Resolvent approach to diffusions with discontinuous scale

TL;DR

This paper extends the resolvent approach to diffusions with discontinuous scale functions, showing that the associated reproducing kernel can generate a Markov process similar to classical quasidiffusions.

Contribution

It generalizes the resolvent method to handle diffusions with non-decreasing, possibly discontinuous scale functions, linking solutions of the {lpha}-harmonic equation to Markov processes.

Findings

Reproducing kernel generated by two positive monotone solutions.

Induces a Markov process consistent with previous semigroup and Dirichlet form approaches.
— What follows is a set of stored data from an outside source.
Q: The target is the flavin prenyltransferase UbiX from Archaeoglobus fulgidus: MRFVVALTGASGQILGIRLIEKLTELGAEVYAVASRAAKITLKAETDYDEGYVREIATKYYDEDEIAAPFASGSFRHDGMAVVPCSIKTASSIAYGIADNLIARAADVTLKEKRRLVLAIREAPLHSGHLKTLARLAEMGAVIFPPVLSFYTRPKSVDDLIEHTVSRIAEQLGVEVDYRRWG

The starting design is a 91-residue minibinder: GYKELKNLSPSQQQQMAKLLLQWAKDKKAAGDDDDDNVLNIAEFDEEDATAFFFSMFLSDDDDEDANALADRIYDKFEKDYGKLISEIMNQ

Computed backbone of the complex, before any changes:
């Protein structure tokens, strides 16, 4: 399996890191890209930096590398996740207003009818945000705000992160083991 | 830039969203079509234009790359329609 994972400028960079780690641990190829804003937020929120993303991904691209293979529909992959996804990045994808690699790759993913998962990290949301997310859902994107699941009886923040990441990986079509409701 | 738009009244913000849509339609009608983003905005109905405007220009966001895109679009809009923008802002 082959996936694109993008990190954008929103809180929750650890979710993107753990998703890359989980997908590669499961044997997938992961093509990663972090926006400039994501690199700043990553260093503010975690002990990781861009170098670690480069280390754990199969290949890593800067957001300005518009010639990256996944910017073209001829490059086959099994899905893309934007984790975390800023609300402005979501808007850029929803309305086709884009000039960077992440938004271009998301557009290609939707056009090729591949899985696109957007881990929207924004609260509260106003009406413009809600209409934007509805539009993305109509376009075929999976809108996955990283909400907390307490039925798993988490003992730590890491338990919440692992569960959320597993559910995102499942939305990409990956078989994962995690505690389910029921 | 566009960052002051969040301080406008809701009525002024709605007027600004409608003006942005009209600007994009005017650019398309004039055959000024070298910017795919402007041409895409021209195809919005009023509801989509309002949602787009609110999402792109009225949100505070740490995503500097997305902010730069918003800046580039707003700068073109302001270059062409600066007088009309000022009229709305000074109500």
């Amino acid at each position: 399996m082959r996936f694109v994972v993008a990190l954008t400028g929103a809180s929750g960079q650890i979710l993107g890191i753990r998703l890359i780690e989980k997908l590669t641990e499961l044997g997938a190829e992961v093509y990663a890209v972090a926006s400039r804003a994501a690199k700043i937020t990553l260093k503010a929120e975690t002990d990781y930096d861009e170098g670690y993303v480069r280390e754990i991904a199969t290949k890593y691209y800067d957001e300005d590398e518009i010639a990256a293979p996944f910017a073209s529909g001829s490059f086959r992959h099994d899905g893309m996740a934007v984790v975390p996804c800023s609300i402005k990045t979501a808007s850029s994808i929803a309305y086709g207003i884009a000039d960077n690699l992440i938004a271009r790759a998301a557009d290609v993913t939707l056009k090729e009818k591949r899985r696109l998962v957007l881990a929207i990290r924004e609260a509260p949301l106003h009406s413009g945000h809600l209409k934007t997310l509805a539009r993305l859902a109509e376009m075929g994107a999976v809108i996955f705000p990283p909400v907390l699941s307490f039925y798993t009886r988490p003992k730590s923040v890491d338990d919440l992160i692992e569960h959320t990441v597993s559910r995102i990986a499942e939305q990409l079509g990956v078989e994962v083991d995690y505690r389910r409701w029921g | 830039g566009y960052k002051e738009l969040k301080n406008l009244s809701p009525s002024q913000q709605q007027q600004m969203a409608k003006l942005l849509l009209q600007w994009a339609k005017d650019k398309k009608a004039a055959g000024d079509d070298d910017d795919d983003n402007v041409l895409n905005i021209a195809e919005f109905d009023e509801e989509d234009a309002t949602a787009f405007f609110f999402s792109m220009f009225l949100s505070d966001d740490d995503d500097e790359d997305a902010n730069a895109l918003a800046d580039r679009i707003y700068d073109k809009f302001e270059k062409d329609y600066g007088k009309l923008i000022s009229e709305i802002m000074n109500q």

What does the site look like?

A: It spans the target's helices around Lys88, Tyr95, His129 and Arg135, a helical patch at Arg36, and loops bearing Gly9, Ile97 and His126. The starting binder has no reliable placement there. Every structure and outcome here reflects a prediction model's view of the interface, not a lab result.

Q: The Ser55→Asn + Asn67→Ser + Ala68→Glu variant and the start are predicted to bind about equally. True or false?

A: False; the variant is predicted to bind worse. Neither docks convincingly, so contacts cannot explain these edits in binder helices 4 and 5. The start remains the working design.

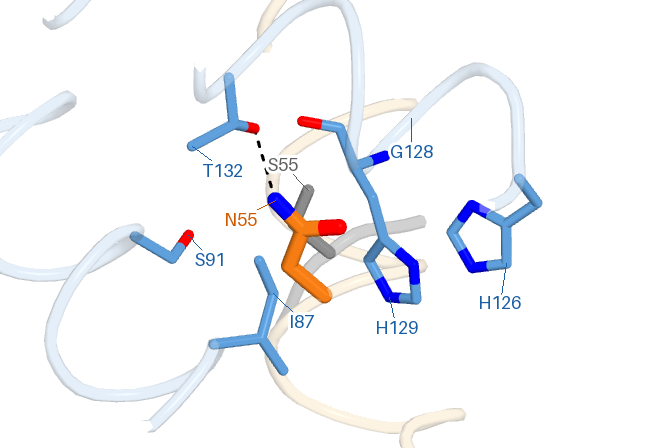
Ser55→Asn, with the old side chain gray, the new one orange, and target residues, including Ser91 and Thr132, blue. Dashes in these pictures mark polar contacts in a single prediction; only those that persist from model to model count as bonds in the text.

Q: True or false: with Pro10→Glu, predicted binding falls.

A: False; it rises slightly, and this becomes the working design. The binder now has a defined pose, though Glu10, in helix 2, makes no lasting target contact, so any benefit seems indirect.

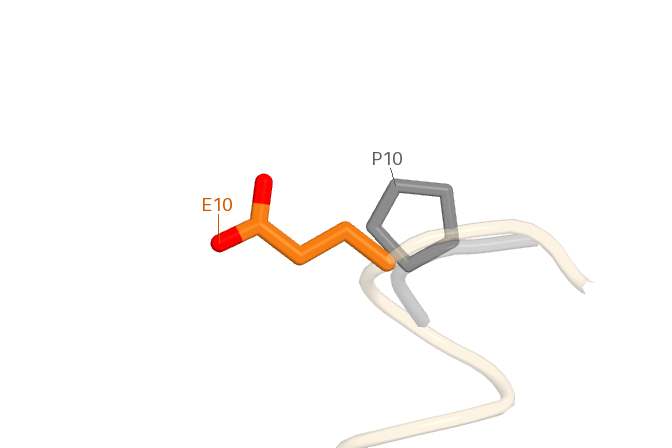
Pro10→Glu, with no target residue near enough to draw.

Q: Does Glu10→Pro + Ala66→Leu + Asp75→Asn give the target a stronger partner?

Extends diffusion theory to discontinuous scale functions.

Abstract

Quasidiffusion is an extension of regular diffusion which can be described as a Feller process on $\mathbb{R}$ with infinitesimal operator $L=\frac{1}{2}D_mD_s$. Here, $s(x) = x$ and $m$ refers to the (not necessarily fully supported) speed measure. In this paper, we will examine an analogous operator where the scale function s is general and only assumed to be non-decreasing. We find that, like regular diffusion or quasidiffusion, the reproducing kernel can still be generated by two specific positive monotone solutions of the {\alpha}-harmonic equation $Lf = \alpha f$ for each $\alpha>0$. Our main result shows that this reproducing kernel is able to induce a Markov process, which is identical to that obtained in [25] using a semigroup approach or in [17] through Dirichlet forms. Further investigations into the properties of this process will be presented.